● Your goal
The required result is an exact copy of the lines from the one containing "G52→V + F55→V was" to the last line of the records, both ends included, without pictures.
• • • • •
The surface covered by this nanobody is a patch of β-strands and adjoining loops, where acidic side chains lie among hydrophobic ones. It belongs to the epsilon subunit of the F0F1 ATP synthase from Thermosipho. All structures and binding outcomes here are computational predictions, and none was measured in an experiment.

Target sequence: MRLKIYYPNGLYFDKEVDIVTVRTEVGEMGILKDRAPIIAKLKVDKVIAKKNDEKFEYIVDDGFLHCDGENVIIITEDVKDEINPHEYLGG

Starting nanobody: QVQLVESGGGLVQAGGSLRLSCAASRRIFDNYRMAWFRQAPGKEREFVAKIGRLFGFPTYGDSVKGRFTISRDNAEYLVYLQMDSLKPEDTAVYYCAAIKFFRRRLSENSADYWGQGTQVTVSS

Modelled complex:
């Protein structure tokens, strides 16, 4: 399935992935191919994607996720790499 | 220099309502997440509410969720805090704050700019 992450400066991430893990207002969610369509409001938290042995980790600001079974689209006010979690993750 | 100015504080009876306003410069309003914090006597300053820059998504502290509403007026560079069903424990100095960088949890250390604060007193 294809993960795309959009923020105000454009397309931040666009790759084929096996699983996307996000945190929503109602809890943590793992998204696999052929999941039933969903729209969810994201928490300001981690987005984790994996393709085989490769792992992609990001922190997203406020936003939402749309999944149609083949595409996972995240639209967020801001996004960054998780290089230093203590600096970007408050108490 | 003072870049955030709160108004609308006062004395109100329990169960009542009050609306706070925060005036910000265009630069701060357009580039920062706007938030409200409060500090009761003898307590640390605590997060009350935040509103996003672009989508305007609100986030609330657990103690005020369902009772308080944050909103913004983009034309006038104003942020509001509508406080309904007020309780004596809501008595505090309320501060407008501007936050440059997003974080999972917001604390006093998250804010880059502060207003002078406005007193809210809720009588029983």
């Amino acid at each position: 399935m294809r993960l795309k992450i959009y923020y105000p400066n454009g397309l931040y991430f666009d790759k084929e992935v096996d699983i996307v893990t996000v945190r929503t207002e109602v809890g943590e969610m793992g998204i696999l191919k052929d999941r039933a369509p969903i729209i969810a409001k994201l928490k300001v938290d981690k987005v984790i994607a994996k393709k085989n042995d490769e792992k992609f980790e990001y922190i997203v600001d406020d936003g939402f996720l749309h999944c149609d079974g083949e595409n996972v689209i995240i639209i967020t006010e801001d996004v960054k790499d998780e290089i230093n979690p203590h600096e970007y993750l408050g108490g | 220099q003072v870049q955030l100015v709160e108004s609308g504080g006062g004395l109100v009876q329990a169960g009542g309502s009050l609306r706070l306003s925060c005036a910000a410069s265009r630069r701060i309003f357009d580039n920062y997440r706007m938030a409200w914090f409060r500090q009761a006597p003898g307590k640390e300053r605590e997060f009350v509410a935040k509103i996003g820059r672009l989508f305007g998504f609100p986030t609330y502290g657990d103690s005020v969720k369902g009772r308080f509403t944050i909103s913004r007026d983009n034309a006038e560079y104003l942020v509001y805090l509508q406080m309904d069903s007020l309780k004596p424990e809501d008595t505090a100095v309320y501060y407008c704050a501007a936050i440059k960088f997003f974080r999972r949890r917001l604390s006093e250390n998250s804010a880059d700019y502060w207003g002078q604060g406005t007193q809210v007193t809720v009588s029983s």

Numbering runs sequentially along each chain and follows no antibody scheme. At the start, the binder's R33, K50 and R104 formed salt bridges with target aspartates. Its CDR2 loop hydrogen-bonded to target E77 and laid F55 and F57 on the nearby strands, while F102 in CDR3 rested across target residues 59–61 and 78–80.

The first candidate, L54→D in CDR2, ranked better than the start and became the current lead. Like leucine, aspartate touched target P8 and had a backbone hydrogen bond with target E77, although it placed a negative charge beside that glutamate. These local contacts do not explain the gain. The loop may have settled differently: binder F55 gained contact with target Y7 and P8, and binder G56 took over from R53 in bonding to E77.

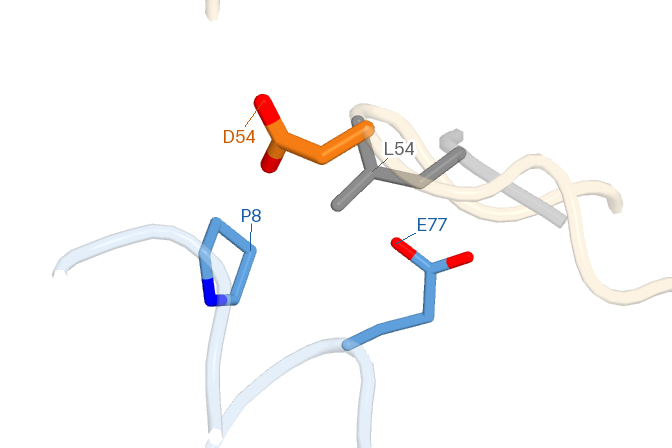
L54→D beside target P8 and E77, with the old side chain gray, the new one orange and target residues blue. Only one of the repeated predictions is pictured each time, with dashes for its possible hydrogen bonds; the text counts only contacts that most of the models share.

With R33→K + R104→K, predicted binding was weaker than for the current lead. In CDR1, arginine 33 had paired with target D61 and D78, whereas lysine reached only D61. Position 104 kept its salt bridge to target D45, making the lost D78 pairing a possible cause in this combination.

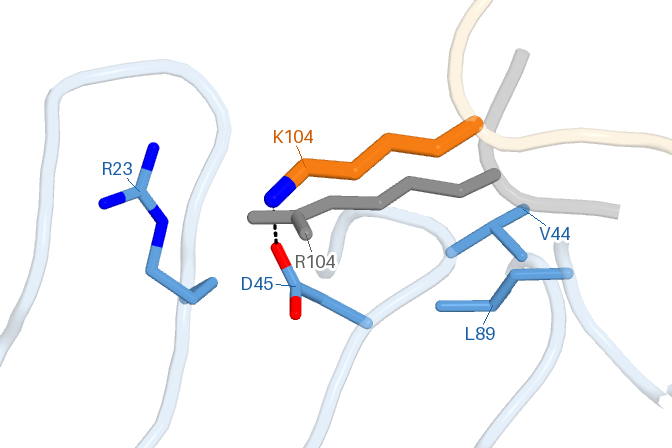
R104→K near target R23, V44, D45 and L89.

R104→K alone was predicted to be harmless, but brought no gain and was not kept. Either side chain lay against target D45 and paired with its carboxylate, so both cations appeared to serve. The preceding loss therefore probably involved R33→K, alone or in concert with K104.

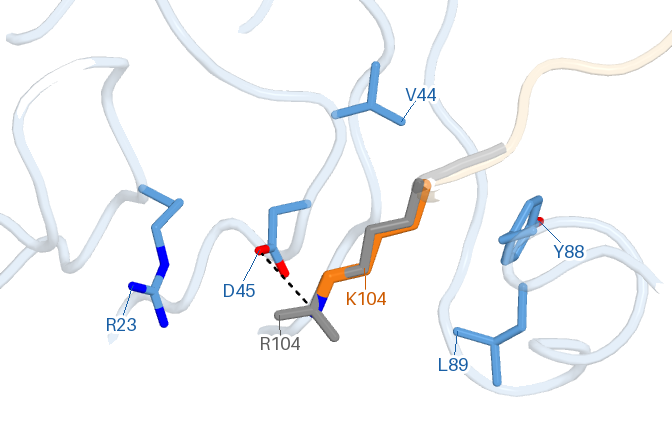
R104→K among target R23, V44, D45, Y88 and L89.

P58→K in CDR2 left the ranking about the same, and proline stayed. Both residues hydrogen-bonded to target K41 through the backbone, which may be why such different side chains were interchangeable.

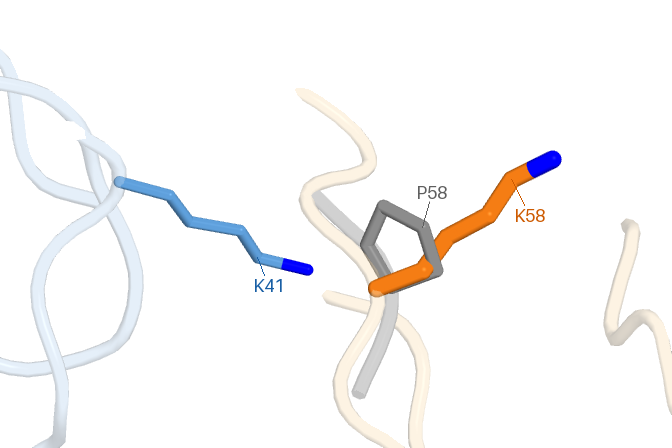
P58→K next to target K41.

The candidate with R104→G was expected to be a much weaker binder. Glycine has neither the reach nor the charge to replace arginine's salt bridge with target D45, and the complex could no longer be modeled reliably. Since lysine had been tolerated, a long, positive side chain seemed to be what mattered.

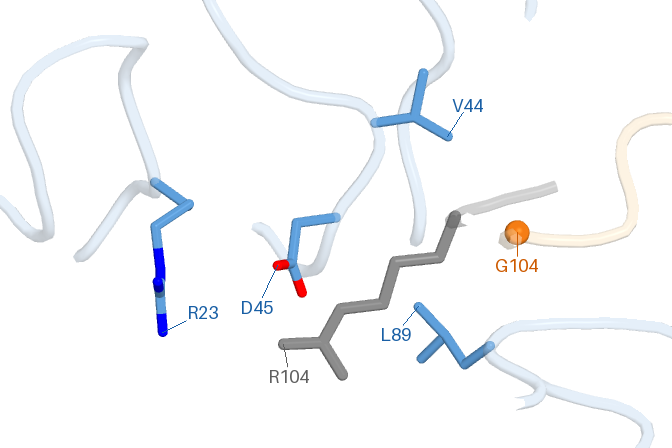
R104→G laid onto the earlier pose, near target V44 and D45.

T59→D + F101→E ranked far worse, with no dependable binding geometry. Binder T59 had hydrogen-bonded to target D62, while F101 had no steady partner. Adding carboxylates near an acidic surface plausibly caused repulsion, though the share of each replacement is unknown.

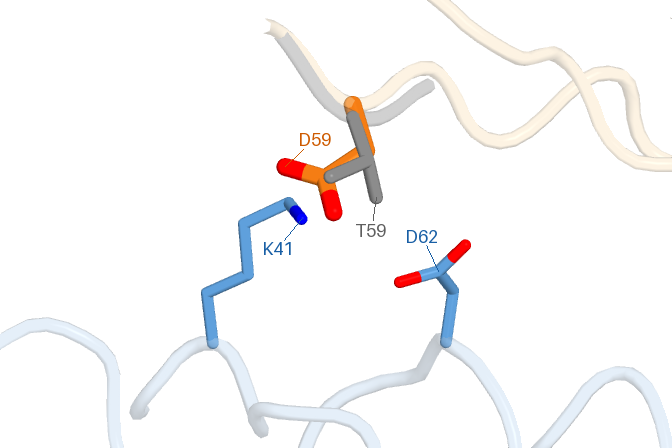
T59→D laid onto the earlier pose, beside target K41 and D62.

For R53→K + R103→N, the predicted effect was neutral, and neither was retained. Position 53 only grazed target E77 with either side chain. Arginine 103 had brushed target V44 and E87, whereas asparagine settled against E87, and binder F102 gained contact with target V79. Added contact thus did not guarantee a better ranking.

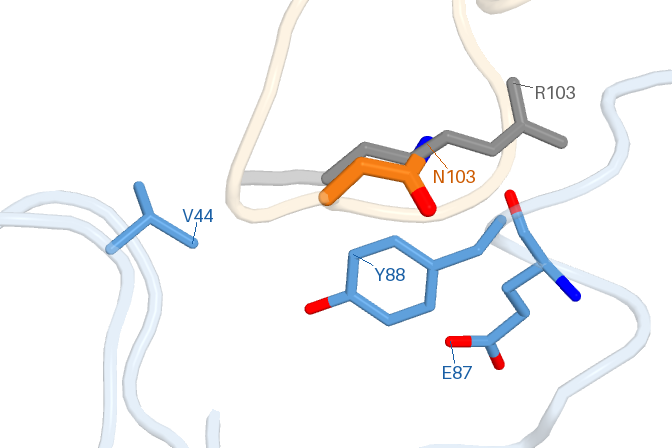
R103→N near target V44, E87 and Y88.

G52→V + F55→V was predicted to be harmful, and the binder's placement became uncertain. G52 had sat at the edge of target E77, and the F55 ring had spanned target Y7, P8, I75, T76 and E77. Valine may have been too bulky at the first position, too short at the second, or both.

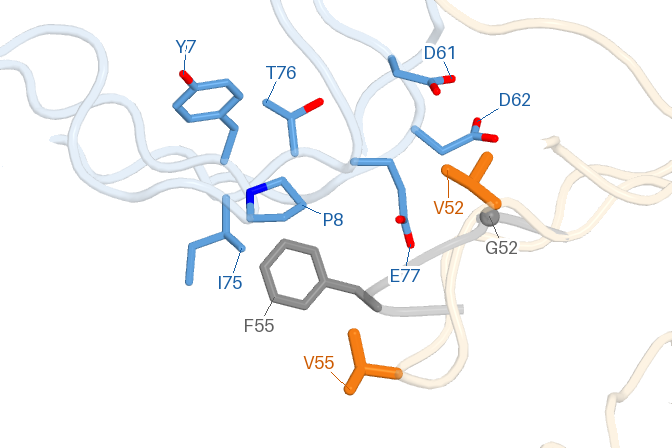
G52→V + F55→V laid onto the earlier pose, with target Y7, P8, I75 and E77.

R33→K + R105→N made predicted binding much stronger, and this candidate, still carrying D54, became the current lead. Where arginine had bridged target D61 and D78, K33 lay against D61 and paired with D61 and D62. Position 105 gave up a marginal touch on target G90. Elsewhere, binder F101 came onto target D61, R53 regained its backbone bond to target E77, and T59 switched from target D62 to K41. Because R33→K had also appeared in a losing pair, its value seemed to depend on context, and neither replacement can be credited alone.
• • • • •
● Exercise result
G52→V + F55→V was predicted to be harmful, and the binder's placement became uncertain. G52 had sat at the edge of target E77, and the F55 ring had spanned target Y7, P8, I75, T76 and E77. Valine may have been too bulky at the first position, too short at the second, or both.

G52→V + F55→V laid onto the earlier pose, with target Y7, P8, I75 and E77.

R33→K + R105→N made predicted binding much stronger, and this candidate, still carrying D54, became the current lead. Where arginine had bridged target D61 and D78, K33 lay against D61 and paired with D61 and D62. Position 105 gave up a marginal touch on target G90. Elsewhere, binder F101 came onto target D61, R53 regained its backbone bond to target E77, and T59 switched from target D62 to K41. Because R33→K had also appeared in a losing pair, its value seemed to depend on context, and neither replacement can be credited alone.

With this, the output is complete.